Расстановка сил изменилась и дома: врезав своей крупнотелой жене под глаз, он получал ответ в тройном размере. Ослабев, брел на кухню, шарил по ящикам, бестолково ища нож; в конце концов, стоило только жене поднять руку, он принимался плакать. Жена завела роман с молодым грузчиком, перевозившим мебель, и последовательно перепробовала с ним все то, что до сих пор было лишь плодом ее воображения. Сколько она ни запрещала мужу приходить домой до полуночи, Тибола, впадая в неистовство от долгого воздержания, колотил кулаками в дверь и грязно ругался. Чтобы он не тревожил соседей, жена и любовник стали закрывать его в одежный шкаф. Тибола и там вопил, как осатанелый болельщик, который ненавидит обе команды. А однажды вечером, когда все кончилось, он отказался вылезать из шкафа. «Раз ты меня сюда заперла, это и будет теперь мое место». Он ходил под себя, на стоящую в шкафу обувь, надменно взирая на зимние пальто, свои и жены. Вонючего, с острыми коленками Тиболу выволокли из шкафа санитары; в машине, чтобы он не вскакивал, они наступали ему на пальцы ног, благо он был в одних носках.
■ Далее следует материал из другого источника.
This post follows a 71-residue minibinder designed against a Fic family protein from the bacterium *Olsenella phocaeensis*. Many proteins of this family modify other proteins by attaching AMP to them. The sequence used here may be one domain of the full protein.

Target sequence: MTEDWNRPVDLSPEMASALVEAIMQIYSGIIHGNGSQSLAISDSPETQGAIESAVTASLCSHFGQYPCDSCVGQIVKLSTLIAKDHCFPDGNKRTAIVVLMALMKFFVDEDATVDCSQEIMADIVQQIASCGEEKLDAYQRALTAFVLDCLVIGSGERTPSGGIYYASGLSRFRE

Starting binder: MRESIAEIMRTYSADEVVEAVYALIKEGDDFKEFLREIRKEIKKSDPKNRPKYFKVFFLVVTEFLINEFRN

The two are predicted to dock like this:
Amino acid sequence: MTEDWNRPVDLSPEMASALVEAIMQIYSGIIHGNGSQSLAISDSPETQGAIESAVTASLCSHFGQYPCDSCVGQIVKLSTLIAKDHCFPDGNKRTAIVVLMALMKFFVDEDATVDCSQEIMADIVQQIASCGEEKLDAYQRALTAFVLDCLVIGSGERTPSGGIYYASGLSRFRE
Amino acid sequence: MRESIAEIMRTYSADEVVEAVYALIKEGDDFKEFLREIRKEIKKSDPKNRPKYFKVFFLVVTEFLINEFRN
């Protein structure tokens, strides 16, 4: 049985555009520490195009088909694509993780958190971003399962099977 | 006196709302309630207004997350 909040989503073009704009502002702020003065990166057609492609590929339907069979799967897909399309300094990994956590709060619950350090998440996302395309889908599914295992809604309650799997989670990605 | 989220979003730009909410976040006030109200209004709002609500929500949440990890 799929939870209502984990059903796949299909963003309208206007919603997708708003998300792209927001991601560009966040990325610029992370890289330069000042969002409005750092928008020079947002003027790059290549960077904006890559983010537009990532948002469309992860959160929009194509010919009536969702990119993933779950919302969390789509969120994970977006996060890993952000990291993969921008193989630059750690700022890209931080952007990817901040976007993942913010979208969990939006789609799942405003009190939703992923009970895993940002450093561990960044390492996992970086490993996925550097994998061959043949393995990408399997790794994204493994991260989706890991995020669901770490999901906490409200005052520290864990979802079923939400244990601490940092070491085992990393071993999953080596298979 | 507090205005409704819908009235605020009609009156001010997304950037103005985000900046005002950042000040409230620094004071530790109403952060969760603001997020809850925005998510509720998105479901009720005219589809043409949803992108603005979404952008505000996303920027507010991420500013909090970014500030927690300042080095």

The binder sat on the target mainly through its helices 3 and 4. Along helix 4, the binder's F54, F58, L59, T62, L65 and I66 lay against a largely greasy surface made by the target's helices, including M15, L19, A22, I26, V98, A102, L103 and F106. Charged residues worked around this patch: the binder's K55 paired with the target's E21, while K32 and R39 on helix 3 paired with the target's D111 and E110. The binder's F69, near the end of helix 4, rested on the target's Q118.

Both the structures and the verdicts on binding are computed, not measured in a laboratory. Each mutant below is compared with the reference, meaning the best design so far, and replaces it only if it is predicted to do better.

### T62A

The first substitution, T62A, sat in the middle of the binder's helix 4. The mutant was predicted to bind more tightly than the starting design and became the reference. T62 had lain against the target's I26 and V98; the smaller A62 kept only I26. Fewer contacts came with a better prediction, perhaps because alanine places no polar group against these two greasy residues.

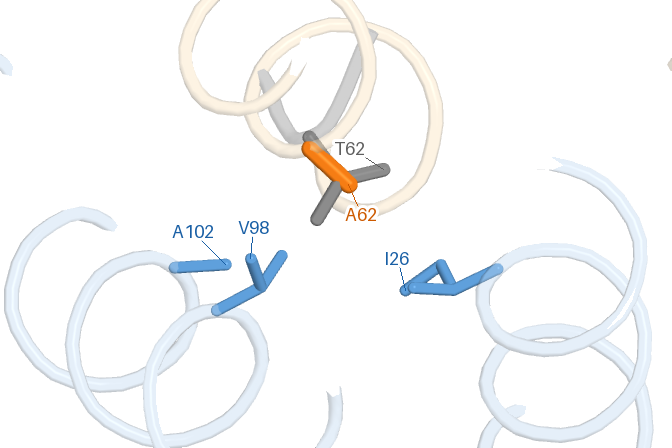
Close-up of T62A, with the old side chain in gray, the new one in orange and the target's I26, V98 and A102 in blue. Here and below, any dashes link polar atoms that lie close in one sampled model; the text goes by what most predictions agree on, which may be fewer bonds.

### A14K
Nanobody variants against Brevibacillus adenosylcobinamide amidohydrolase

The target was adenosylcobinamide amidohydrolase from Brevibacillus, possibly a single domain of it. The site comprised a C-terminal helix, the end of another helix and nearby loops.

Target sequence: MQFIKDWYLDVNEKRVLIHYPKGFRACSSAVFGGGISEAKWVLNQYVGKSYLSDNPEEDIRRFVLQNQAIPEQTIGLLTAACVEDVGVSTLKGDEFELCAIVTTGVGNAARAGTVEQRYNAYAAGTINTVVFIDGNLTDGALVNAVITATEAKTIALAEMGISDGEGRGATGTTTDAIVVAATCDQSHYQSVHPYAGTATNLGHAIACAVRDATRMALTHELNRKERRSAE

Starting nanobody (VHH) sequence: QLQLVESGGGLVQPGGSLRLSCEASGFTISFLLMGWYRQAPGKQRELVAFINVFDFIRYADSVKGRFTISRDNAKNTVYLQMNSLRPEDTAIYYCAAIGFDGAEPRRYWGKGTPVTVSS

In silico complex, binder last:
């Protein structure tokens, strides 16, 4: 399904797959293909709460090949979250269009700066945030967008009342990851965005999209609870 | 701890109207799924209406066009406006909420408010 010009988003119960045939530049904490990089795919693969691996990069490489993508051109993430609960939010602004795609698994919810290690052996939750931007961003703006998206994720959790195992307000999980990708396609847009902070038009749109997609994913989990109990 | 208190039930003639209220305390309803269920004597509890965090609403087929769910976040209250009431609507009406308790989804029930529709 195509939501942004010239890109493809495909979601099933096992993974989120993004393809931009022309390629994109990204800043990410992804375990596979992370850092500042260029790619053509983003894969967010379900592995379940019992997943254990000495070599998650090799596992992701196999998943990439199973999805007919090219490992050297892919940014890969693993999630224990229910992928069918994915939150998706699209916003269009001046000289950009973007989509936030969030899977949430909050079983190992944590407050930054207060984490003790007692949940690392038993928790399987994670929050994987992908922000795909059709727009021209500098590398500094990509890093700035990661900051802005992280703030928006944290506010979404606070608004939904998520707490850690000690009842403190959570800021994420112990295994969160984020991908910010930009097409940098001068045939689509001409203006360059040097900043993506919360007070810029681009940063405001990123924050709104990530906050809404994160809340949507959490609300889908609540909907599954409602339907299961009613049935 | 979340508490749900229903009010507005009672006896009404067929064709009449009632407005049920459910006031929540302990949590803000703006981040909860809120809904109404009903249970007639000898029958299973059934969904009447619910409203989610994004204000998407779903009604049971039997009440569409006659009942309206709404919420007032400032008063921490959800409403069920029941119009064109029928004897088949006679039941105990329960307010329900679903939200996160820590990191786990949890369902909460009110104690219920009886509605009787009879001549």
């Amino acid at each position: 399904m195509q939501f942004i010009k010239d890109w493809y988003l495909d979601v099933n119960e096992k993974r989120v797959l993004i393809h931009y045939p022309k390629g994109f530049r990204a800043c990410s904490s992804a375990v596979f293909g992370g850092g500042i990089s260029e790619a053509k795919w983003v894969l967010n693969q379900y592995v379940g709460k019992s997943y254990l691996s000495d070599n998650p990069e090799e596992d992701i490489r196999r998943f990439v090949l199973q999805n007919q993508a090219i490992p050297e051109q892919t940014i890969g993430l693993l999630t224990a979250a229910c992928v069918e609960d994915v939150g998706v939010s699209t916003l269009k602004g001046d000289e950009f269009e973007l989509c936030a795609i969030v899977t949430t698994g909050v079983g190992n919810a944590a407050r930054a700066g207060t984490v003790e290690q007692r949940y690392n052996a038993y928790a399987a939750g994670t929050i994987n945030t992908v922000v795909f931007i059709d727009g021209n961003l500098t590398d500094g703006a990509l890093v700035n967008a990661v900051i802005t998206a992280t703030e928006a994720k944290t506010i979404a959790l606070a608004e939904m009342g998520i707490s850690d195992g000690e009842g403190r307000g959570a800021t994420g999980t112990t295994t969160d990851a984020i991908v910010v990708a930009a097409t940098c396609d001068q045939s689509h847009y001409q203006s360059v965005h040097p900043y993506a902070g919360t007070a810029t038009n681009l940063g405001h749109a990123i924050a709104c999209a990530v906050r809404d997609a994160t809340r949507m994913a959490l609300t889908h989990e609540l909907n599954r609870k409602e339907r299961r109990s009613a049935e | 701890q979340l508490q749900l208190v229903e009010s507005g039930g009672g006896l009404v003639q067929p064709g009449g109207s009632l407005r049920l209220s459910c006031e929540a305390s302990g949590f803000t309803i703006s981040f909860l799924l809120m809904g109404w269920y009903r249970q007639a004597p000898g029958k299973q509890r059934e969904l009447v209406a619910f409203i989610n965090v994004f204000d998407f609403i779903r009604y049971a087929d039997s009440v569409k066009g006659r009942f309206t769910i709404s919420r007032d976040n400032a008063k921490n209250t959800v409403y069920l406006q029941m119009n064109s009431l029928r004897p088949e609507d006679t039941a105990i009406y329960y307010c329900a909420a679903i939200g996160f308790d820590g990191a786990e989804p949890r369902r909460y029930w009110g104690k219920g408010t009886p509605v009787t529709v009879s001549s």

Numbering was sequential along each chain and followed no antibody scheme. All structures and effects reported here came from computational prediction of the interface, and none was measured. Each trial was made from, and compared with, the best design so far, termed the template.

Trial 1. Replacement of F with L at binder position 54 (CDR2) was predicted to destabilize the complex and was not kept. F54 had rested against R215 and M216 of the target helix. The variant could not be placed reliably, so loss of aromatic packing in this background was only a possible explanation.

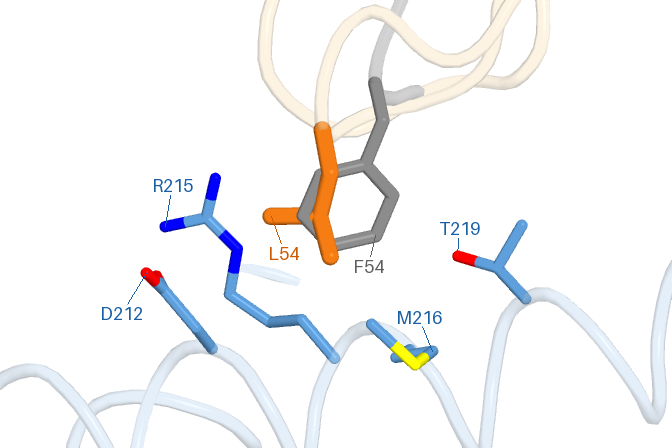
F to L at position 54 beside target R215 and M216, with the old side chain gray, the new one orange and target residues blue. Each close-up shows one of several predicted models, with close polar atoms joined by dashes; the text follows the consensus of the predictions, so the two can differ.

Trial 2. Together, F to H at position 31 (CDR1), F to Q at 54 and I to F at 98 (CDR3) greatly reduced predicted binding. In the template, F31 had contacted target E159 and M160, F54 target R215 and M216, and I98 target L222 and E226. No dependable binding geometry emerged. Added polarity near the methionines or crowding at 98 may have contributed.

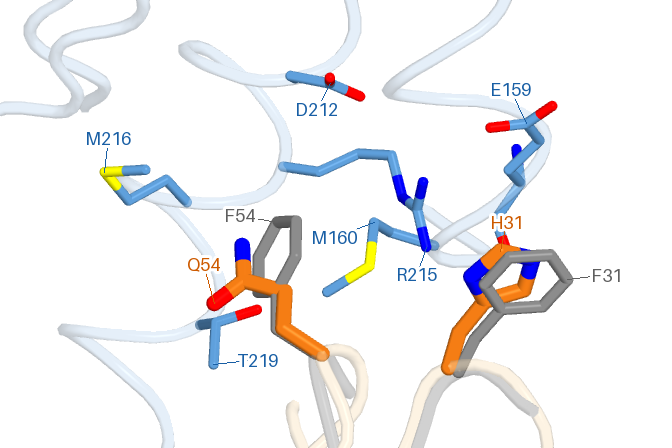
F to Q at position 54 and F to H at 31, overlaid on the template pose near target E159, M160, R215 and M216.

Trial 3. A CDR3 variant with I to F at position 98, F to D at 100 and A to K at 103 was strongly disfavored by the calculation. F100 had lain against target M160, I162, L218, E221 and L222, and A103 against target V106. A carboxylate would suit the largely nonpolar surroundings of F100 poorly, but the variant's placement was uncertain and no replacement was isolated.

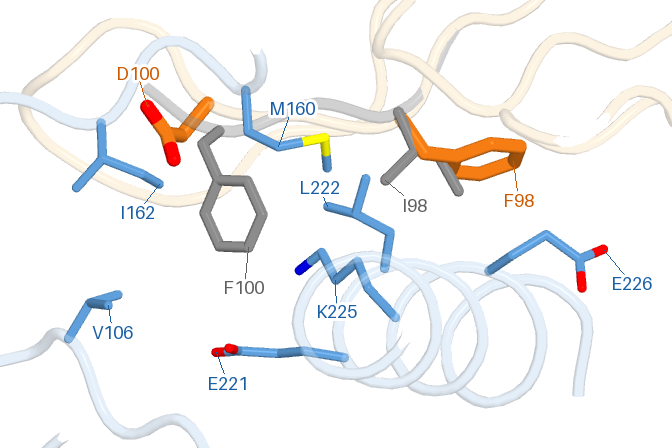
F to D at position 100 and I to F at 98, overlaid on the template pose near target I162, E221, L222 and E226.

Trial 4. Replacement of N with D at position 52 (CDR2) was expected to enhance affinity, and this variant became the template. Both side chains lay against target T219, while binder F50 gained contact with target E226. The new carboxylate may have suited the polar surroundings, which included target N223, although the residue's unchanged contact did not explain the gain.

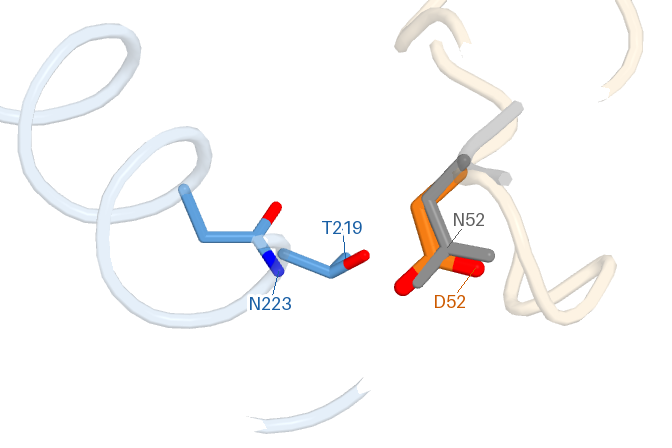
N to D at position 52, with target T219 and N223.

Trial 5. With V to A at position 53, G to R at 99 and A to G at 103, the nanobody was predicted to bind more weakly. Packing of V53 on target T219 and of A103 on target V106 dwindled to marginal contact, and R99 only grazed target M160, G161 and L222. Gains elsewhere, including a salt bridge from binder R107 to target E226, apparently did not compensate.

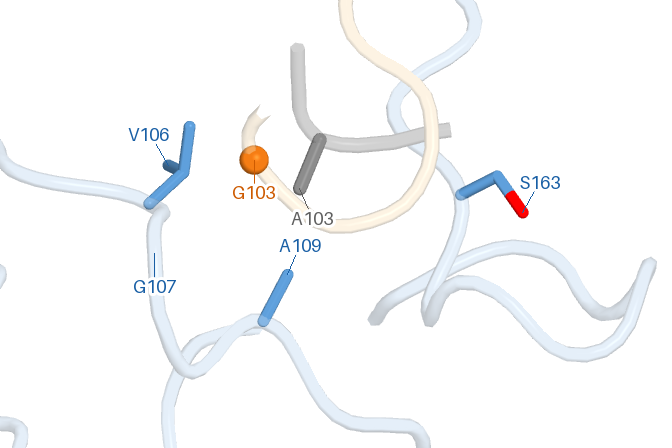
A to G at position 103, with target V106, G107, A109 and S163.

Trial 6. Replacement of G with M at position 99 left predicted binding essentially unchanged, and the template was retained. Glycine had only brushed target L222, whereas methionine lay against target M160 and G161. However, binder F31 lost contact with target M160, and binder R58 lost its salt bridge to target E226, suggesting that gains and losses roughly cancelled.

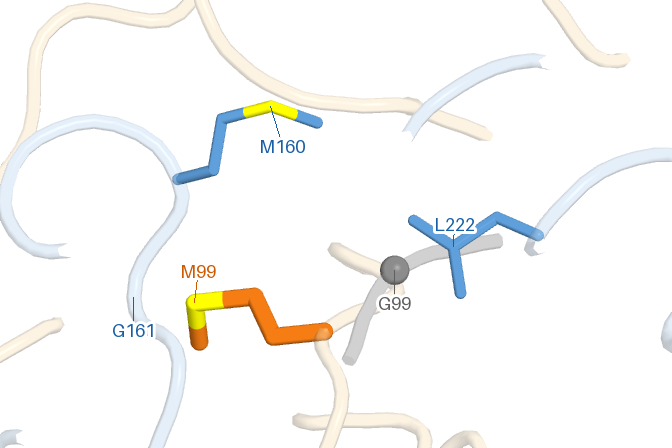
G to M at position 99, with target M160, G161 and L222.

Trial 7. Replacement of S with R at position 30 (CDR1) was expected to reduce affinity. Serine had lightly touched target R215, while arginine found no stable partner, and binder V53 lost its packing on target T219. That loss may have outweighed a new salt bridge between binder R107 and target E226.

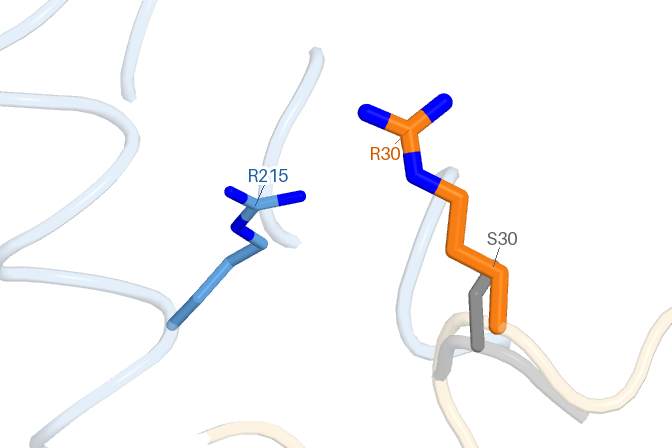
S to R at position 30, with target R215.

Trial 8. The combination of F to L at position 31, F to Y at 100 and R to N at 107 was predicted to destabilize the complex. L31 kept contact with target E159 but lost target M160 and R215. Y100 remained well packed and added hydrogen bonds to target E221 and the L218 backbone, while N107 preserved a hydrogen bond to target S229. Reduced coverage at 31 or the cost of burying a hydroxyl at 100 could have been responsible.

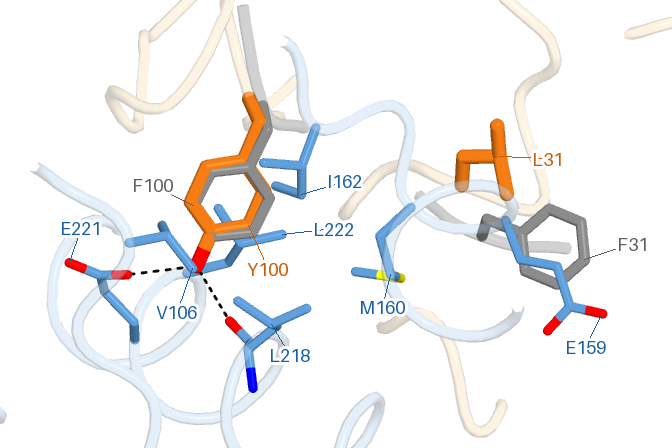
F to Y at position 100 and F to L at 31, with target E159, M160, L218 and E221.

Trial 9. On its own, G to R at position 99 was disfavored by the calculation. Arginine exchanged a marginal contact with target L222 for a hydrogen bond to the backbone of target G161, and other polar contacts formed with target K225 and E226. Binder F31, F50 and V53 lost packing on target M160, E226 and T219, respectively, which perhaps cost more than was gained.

«Никакой я не душевнобольной, — шепчет он мне на ухо, — просто характер у меня слабый. Может, и вообще его нету; может, и не было никогда. Ведь что такое — характер? Это если ты делаешь то, что сам считаешь правильным. Вот только я правильным всегда считал то, что начальство считало правильным. Чем больше я его боюсь, тем становлюсь послушнее. Я и тебя вон чуть не повесил, а теперь, если прикажешь, я дорожку в саду языком вылижу. И если ты думаешь, что мне стыдно, то глубоко ошибаешься. Никто не знает, что такое истина, а потому всегда прав тот, кто сильнее. Для меня каждый, кто способен меня по шее огреть, — полубог; но у них ведь сразу подозрение появляется: а вдруг я дурака валяю. Если б они хотя бы все одного хотели! Я всегда выполняю последний приказ, а из-за этого кто-нибудь обязательно на меня сердится. Для карьеры тоже ведь нужен какой-никакой характер. Вот хотя бы тут — что? Стоит мне стаканчик вина выпить, сиделки обязательно учуют по запаху. Ну, а я — я не могу устоять и не выдать, кто меня угостил. И на следующий день мне такое приходится вытерпеть! Великомученики рядом со мной — маленькие дети Попросил я как-то у директора отпуск. Знаешь, что он мне ответил? „Тибола, говорит, вы же тряпка. И дня не пройдет, как вас привезут обратно. Радуйтесь, что здесь вас терпят. В первое воскресенье каждого месяца будете получать бутылку вина — только убирайтесь с ним куда-нибудь в парк, подальше, там можете напиваться“».